Source material Start Marker
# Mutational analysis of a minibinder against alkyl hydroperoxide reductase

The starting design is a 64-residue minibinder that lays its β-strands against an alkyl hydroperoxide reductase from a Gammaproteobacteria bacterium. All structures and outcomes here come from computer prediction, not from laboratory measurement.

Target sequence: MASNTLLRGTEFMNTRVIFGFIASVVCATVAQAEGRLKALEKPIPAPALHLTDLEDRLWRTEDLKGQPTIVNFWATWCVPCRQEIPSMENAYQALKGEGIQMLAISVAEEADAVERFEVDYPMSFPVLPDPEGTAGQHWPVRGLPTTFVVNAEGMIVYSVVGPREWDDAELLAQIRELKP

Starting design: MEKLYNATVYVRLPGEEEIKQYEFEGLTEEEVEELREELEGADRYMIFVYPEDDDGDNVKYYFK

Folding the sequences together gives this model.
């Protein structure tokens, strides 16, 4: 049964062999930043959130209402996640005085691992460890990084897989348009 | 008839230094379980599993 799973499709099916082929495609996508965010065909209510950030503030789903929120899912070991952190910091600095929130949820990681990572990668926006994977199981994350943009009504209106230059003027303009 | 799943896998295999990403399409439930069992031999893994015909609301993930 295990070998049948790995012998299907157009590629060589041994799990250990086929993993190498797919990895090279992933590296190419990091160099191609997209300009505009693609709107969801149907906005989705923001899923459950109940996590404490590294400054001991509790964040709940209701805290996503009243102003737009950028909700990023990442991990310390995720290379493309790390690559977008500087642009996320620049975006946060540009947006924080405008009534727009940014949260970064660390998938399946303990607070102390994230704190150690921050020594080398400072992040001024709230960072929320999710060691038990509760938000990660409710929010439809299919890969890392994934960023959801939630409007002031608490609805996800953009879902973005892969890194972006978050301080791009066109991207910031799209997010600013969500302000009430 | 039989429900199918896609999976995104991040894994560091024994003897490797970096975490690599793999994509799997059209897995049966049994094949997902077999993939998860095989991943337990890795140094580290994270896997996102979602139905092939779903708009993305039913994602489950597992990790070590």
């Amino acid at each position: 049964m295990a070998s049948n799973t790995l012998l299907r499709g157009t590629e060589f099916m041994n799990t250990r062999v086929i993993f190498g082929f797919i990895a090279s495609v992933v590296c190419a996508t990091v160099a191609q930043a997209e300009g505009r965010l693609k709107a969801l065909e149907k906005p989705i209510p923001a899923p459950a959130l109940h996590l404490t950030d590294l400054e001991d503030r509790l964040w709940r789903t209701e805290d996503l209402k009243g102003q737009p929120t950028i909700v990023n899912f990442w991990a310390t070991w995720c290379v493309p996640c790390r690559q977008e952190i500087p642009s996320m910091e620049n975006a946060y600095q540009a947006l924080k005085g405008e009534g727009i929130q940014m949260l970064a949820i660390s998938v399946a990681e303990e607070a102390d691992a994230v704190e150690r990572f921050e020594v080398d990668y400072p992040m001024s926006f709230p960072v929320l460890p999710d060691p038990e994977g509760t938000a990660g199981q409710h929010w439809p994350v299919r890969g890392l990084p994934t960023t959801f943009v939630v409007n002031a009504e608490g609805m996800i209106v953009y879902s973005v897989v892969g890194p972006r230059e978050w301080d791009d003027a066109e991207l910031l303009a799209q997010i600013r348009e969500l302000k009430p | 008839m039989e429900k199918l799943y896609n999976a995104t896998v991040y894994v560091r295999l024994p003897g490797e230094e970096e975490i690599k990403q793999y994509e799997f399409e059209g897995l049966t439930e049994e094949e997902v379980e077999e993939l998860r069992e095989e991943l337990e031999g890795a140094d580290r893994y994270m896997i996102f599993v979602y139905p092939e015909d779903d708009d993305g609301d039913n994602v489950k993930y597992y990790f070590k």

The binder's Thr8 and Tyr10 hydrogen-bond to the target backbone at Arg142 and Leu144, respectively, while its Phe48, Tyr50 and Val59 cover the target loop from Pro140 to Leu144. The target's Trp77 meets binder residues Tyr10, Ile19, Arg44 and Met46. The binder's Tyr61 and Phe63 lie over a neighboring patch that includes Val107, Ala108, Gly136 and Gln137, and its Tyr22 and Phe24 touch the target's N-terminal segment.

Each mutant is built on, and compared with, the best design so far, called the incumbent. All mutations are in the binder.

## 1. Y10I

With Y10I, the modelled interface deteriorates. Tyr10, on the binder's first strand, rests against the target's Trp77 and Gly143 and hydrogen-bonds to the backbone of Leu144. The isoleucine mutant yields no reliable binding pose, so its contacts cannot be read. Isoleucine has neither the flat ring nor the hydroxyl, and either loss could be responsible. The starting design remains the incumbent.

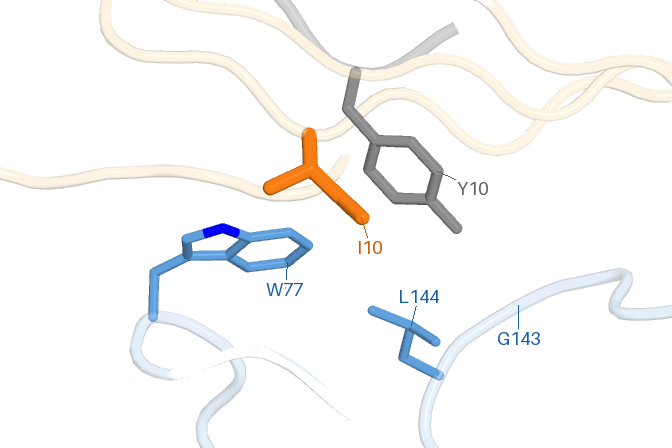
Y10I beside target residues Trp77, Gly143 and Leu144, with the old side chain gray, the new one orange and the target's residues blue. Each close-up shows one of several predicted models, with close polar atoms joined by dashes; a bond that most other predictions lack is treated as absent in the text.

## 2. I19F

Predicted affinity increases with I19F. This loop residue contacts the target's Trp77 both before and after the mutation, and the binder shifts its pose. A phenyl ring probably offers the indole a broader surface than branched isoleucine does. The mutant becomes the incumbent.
Source material End Marker
### What is being asked
Although the records may continue, retype only the lines from the first one through the one containing "The starting design is", exactly as they appear.

### Result of the exercise
# Mutational analysis of a minibinder against alkyl hydroperoxide reductase

The starting design is a 64-residue minibinder that lays its β-strands against an alkyl hydroperoxide reductase from a Gammaproteobacteria bacterium. All structures and outcomes here come from computer prediction, not from laboratory measurement.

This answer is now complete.